Cuando iba a la secundaria y el profesor de turno había anunciado que iba a tomar prueba o lección, nunca faltaba el compañero que se ofrecía a llamar a la escuela desde algún teléfono público –poniendo un pañuelo para distorsionar su voz– y decir que habían puesto una bomba y que había que evacuarnos. El plan nunca funcionaba y nosotros pensábamos en cómo mejorarlo para la próxima vez. Para nosotros una bomba era eso: una broma, una excusa, un instrumento de la ficción capaz de salvarnos de algo que no queríamos afrontar.

No había vuelto a pensar en eso hasta esta mañana del 22 de marzo de 2016. Más de treinta años después, me tocó recordar aquella fantasía oscura de la adolescencia.

Vivo en Bruselas desde hace siete meses y no importa todo lo que haga para encajar, siempre voy a ser extranjera. Y eso no está mal. El problema es que la extranjería se siente demasiado, hasta doler, cuando se combina con el miedo. Porque el color del miedo cambia según la historia que traemos de casa.

Tuve miedo el noviembre pasado, cuando se persiguió después de los atentados de París –sin alcanzarlo– a Salah Abdeslam. Y mientras a los belgas los tranquilizaba la presencia de las fuerzas armadas en las calles, yo viví con miedo todos estos meses de tanques, botas y cascos siendo parte del paisaje cotidiano. Este “no es un estado de sitio, estrictamente hablando, son precauciones para cuidarnos”, que a los locales los hacía sonreír, a mí me cortaba la respiración. Cada vez que estaba en un bar tomando una cerveza con amigos y los militares entraban a dar una ojeada, yo me pasaba esa noche entera sin dormir, acompañada de la cortina musical de los helicópteros sobrevolando la ciudad.
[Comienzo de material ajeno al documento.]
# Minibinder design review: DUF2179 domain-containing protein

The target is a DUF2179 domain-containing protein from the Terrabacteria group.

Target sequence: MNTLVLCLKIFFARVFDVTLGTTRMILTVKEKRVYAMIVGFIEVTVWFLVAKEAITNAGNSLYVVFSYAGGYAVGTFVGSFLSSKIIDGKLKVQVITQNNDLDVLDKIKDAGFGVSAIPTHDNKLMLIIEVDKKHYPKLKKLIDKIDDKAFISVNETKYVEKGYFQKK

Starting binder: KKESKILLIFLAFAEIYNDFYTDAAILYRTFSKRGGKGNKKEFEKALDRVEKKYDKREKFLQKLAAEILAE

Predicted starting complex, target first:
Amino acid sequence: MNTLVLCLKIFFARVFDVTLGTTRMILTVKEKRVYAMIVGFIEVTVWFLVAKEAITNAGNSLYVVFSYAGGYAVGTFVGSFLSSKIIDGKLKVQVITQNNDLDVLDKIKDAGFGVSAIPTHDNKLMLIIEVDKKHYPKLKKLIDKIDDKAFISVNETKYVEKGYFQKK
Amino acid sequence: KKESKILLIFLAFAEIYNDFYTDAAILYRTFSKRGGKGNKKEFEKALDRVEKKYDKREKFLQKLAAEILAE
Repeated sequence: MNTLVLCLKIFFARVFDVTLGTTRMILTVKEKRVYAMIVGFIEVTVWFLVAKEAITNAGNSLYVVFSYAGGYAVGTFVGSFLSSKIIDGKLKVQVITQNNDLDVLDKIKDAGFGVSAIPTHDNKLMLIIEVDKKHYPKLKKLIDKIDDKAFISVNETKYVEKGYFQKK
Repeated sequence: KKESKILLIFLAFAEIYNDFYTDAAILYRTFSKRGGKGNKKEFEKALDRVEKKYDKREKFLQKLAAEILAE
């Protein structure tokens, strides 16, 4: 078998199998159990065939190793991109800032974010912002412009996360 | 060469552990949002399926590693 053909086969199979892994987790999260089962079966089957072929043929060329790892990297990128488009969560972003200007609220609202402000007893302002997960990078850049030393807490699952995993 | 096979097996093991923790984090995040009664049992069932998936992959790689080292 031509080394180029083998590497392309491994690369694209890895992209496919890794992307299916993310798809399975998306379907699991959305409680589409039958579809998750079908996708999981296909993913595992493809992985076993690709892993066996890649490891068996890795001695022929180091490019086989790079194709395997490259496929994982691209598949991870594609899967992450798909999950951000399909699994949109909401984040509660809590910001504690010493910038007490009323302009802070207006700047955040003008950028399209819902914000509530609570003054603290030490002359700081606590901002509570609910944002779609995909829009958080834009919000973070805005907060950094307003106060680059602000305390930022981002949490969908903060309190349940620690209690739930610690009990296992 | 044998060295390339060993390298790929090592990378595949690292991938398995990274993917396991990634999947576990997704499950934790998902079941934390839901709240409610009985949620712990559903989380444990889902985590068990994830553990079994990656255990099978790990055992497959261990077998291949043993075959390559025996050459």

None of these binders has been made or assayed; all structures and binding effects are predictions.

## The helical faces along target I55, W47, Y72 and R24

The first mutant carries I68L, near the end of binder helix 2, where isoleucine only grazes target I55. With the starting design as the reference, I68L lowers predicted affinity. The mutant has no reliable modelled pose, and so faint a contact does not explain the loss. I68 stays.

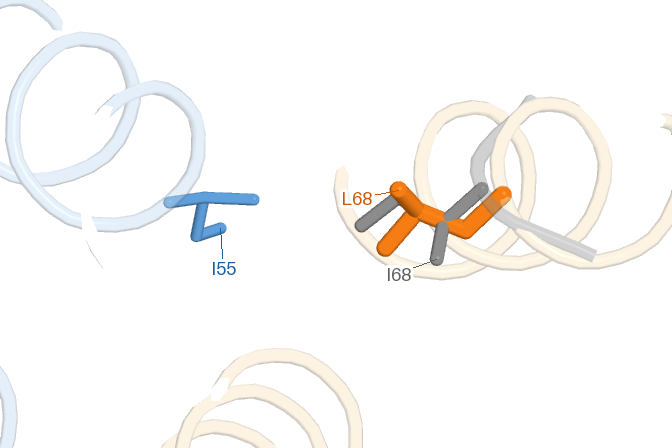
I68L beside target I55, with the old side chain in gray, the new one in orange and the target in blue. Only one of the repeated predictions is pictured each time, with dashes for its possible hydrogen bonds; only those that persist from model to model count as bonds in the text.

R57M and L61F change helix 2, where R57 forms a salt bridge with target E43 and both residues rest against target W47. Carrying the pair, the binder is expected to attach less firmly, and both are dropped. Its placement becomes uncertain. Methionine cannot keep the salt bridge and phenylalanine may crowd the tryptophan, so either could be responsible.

Pero el pasado viernes 18 de marzo detuvieron a Salah Abdeslam. Por fin, qué alivio, justo a tiempo para el comienzo de la primavera. Y después de todos estos meses de alerta nivel 3, vino bien un poco de aflojar el control.
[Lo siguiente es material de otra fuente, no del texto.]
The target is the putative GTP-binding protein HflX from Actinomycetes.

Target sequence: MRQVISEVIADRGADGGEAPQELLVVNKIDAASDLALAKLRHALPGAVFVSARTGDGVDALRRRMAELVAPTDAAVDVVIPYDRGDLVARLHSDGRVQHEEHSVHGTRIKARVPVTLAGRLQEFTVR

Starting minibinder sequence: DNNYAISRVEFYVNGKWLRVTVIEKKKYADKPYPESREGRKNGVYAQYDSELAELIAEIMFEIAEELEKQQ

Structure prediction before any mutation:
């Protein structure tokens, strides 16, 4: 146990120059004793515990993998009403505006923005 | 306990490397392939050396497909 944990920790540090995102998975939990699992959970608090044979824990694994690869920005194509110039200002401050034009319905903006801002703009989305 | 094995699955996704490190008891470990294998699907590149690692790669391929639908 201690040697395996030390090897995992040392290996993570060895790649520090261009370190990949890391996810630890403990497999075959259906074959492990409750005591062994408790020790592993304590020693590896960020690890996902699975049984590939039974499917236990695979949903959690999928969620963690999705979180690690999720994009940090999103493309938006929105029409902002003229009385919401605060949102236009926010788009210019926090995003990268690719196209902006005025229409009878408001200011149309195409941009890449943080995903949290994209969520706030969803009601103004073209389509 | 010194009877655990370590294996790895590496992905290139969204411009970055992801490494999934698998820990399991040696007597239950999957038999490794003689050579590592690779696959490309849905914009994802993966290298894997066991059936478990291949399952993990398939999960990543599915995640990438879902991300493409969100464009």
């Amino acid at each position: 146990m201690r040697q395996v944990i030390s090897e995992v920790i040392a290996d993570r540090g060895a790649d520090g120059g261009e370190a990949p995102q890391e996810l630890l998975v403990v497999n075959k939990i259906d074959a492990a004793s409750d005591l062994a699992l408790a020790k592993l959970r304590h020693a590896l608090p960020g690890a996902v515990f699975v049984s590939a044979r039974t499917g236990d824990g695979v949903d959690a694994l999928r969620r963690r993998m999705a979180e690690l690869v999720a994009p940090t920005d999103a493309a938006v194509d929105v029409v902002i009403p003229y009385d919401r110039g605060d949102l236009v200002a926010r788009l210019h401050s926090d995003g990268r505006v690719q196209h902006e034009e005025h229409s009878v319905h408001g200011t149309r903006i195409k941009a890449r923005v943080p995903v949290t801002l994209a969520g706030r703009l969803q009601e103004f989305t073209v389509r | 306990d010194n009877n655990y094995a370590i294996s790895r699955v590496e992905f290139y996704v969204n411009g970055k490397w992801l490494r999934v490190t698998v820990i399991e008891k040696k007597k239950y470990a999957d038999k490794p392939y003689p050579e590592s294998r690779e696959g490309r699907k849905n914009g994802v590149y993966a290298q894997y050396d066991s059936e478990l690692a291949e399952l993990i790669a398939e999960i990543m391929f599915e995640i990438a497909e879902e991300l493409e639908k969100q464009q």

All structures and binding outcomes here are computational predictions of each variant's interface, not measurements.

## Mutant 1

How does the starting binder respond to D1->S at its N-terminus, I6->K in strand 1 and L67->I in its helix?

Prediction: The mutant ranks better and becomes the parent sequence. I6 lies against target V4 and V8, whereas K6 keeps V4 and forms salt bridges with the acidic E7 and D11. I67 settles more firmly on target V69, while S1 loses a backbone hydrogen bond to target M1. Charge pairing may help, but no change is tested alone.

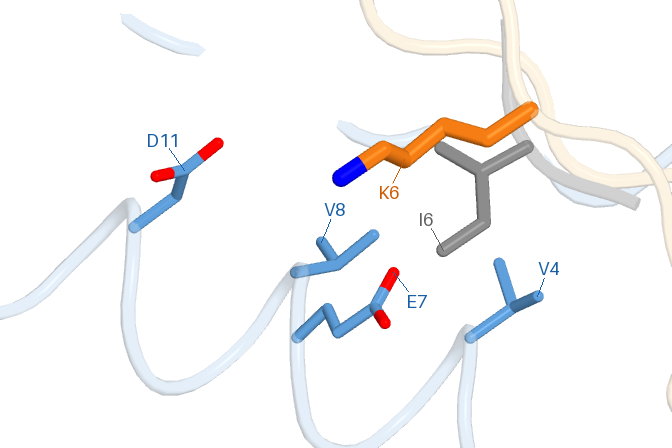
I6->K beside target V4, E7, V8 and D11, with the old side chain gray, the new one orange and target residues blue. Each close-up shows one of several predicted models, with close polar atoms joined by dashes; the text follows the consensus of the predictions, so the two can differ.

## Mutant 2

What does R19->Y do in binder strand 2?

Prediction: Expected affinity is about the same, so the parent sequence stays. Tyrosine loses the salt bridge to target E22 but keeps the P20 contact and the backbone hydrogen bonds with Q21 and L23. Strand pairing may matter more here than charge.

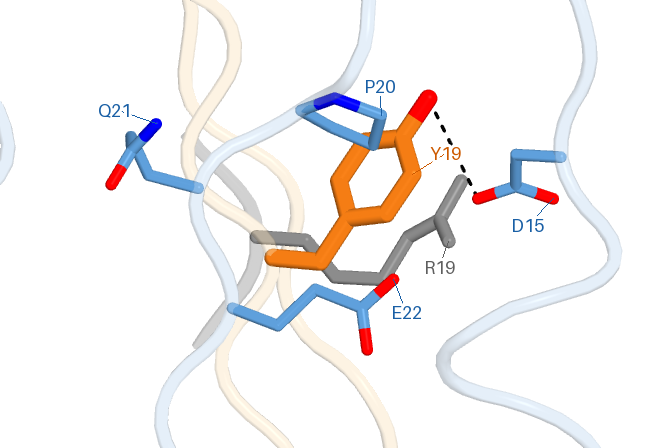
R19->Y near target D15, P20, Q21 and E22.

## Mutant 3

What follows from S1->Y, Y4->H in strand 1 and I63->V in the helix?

Y entonces esta mañana, mientras repasaba para mi oral de francés, pensando: “qué bueno sería zafar hoy”, llegó la profesora y dijo lo de la bomba. Por un momento pensé que había entendido mal, después de todo mi francés recién empieza a hacer pie. Pero había entendido bien, habían puesto no una, sino tres bombas. Dos en el aeropuerto de Zaventem y una en la estación de subte de Malbeek, acá a seis cuadras de mi casa. Eran bombas de verdad, no broma de mal gusto de adolescentes para librarse de un examen.

Me da miedo que Bruselas esté de nuevo en alerta nivel 4. Y salgo del instituto de francés y en las calles de nuevo hay militares, en grupos de cuatro o cinco, con sus uniformes camuflados, sus FAL cruzados en bandolera, sus cascos verdes, sus borcegos. Los transportes públicos han dejado de funcionar y la mayoría de los negocios bajó las persianas, al menos por hoy. Y ahora al ruido de los helicópteros que sobrevuelan la ciudad, se agrega el de las sirenas de las ambulancias, de la policía, de los bomberos. Porque esta vez hay muchos muertos y muchos heridos y mucha urgencia por enfrentar.

A mi miedo real, mezclado con tristeza, inevitablemente se suma el miedo coloreado por mi historia nacional: el miedo de que la seguridad se coma a la libertad, a la diferencia.

Pero mi examen de francés no se suspende porque hayan puesto una bomba. Y la profesora da la clase a pesar del brote alérgico que le va tomando la cara con cada mensaje de texto que recibe en su celular y nos llena de deberes para mañana, porque “respondemos a la violencia con la vida que sigue”. Y entonces me permito creer que hay otros instrumentos, que no nos salvan, pero nos permiten lidiar con lo que parece imposible y nos ayudan a bajarle un poco la intensidad al color del miedo.